§ Brief
Only the closing stretch of the material belongs in the answer: the line containing "Light-chain tyrosine 92 to isoleucine, with" and every line after it, copied exactly.

§ The records
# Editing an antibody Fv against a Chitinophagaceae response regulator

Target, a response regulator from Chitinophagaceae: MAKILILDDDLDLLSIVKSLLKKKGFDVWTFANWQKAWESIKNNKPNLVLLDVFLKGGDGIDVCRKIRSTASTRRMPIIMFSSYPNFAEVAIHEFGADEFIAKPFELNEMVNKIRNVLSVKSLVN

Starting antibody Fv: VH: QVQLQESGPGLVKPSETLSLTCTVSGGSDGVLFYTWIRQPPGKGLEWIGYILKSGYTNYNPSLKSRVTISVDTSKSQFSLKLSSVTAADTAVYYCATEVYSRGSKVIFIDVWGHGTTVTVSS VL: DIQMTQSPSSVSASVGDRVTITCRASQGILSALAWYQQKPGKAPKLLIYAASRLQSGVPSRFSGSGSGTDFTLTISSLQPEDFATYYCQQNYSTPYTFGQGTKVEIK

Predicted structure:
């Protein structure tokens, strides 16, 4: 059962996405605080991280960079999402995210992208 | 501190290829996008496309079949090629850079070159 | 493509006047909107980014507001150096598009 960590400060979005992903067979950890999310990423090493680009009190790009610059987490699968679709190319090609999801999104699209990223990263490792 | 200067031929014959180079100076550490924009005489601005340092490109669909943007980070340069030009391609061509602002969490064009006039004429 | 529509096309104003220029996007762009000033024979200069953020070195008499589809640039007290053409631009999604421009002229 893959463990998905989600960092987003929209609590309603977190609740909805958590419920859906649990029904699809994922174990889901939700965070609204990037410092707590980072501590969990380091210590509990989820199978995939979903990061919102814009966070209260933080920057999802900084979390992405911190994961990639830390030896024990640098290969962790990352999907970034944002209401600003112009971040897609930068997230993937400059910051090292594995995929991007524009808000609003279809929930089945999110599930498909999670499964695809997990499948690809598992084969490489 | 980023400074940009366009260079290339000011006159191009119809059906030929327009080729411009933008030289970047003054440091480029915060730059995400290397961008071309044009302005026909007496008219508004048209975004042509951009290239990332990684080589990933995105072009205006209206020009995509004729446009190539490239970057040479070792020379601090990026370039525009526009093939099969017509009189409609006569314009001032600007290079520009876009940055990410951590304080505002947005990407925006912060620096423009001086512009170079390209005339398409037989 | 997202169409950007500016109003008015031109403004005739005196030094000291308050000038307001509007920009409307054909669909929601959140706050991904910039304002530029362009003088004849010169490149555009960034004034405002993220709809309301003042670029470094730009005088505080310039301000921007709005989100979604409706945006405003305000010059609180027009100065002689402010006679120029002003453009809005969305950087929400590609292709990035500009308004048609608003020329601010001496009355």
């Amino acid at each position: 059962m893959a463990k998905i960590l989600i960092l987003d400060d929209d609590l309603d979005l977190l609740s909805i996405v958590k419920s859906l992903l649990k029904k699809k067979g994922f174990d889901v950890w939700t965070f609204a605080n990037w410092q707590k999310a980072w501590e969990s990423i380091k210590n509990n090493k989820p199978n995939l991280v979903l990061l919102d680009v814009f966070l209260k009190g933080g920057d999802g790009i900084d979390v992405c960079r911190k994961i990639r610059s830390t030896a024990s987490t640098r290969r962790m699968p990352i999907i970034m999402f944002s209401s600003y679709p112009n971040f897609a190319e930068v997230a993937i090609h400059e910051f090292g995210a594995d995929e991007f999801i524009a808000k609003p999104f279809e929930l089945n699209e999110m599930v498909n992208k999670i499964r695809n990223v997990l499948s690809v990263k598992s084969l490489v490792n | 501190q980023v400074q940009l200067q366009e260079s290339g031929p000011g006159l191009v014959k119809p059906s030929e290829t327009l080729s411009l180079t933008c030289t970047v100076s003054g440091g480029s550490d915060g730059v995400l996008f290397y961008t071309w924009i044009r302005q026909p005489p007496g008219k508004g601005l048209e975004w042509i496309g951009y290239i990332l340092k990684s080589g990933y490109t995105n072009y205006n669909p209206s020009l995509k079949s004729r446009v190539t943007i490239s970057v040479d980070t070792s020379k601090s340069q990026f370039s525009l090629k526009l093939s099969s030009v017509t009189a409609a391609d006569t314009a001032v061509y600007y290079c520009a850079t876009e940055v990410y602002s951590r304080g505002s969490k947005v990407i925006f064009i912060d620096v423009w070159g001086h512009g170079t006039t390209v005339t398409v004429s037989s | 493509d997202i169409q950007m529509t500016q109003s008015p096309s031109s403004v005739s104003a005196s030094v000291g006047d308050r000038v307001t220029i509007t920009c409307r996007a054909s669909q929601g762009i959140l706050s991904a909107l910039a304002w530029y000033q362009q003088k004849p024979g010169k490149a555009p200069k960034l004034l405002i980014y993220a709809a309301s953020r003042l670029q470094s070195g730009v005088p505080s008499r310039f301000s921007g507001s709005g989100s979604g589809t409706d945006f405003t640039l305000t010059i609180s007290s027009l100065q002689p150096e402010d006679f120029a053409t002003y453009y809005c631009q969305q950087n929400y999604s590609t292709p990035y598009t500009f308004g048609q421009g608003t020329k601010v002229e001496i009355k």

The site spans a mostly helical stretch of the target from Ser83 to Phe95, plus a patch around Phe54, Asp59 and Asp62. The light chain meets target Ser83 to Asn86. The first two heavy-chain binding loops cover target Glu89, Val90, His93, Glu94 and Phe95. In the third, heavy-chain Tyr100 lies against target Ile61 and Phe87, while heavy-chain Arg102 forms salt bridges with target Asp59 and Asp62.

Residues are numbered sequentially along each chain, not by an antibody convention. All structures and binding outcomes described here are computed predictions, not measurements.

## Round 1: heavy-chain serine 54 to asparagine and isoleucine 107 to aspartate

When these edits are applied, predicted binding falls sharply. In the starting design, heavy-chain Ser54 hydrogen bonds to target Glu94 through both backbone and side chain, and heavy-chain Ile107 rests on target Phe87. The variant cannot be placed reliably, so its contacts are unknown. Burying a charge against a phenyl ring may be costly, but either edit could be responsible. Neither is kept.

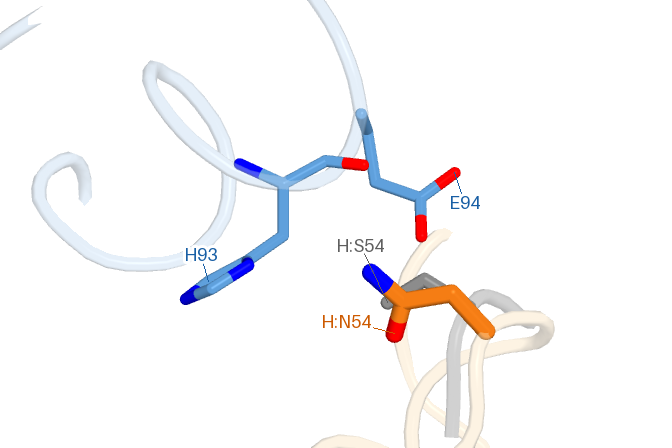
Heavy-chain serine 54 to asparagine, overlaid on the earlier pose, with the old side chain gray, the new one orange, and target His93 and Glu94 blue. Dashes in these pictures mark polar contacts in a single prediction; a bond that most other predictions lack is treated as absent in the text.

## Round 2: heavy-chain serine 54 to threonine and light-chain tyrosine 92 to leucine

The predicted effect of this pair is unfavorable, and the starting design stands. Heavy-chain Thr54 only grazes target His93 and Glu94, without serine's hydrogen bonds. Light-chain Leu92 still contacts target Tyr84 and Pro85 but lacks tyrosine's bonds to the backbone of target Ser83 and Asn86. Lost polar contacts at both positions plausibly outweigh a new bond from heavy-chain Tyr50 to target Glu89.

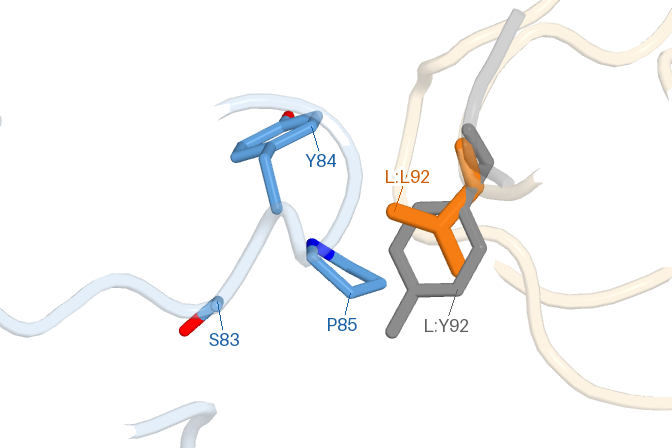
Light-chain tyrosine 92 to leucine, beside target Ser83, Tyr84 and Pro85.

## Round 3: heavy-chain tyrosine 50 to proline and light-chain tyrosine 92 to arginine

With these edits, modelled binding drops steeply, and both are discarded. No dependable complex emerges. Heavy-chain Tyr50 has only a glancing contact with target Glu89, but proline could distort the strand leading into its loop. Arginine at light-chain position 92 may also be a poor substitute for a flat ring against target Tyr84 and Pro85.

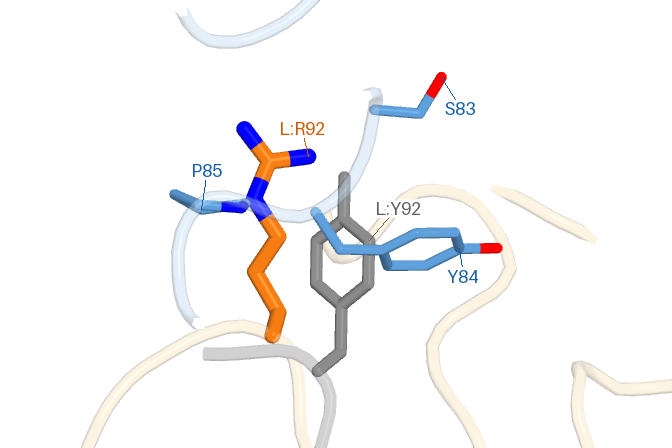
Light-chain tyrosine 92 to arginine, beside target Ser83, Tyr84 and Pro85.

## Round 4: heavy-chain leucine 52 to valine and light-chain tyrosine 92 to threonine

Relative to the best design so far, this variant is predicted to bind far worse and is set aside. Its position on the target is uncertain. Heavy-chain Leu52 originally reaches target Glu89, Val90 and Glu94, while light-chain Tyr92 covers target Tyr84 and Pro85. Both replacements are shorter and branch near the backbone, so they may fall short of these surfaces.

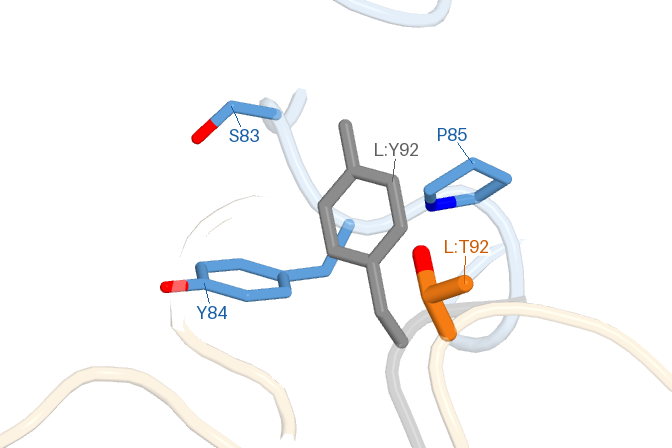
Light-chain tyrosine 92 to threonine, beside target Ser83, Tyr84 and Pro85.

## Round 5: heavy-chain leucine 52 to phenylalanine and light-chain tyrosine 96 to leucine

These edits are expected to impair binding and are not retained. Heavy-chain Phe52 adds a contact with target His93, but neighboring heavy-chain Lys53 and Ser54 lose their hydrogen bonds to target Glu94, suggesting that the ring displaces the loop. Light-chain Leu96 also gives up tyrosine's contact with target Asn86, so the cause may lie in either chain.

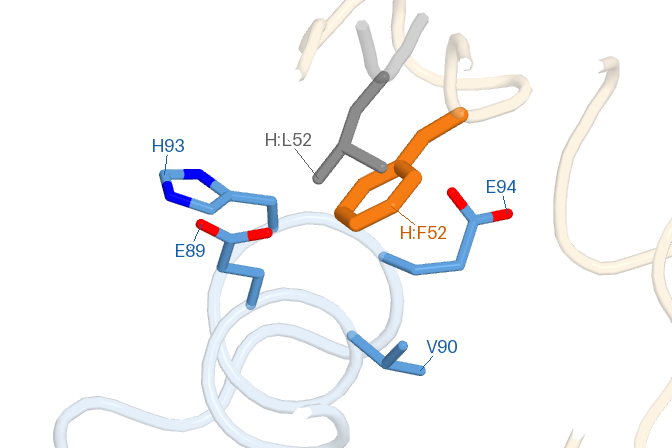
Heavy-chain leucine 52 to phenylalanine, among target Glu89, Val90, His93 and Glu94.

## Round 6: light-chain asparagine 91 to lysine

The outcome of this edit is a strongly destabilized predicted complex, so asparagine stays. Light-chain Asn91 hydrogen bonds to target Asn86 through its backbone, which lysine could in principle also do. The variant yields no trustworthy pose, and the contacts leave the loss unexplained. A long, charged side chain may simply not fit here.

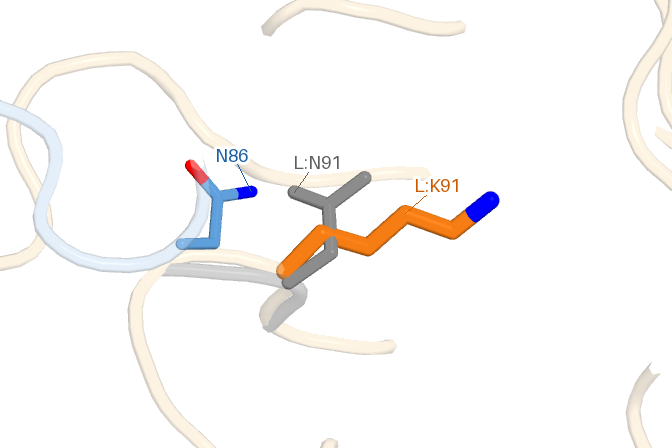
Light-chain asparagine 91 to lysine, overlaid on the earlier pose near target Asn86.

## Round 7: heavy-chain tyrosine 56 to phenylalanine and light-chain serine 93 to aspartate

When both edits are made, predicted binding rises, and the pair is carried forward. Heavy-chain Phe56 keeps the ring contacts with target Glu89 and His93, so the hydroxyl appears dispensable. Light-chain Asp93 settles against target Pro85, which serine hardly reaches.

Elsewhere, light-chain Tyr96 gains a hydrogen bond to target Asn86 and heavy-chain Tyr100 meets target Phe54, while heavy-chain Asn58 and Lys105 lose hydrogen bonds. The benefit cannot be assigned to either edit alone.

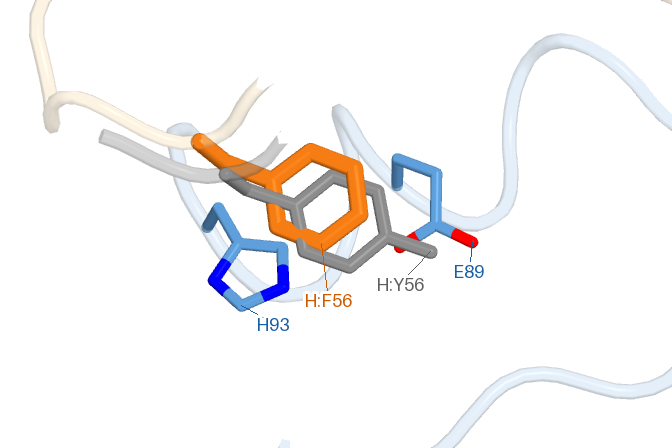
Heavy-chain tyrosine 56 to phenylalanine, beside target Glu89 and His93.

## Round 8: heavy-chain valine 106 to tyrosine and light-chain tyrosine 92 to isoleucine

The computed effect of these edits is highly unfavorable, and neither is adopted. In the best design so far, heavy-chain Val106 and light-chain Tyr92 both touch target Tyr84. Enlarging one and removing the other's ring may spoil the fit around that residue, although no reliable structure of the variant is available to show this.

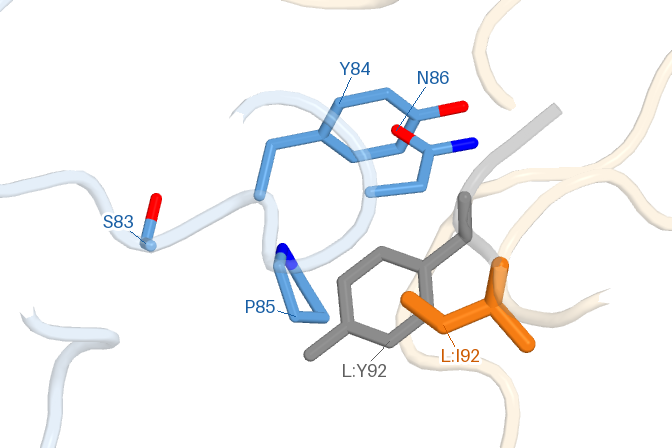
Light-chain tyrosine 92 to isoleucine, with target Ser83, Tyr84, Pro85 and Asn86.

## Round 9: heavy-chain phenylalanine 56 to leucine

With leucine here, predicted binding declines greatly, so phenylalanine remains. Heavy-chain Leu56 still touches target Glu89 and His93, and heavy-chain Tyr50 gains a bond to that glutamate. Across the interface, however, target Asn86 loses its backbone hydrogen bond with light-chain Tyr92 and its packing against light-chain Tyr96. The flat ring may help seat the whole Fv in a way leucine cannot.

§ Answer to this exercise
Light-chain tyrosine 92 to isoleucine, with target Ser83, Tyr84, Pro85 and Asn86.

## Round 9: heavy-chain phenylalanine 56 to leucine

With leucine here, predicted binding declines greatly, so phenylalanine remains. Heavy-chain Leu56 still touches target Glu89 and His93, and heavy-chain Tyr50 gains a bond to that glutamate. Across the interface, however, target Asn86 loses its backbone hydrogen bond with light-chain Tyr92 and its packing against light-chain Tyr96. The flat ring may help seat the whole Fv in a way leucine cannot.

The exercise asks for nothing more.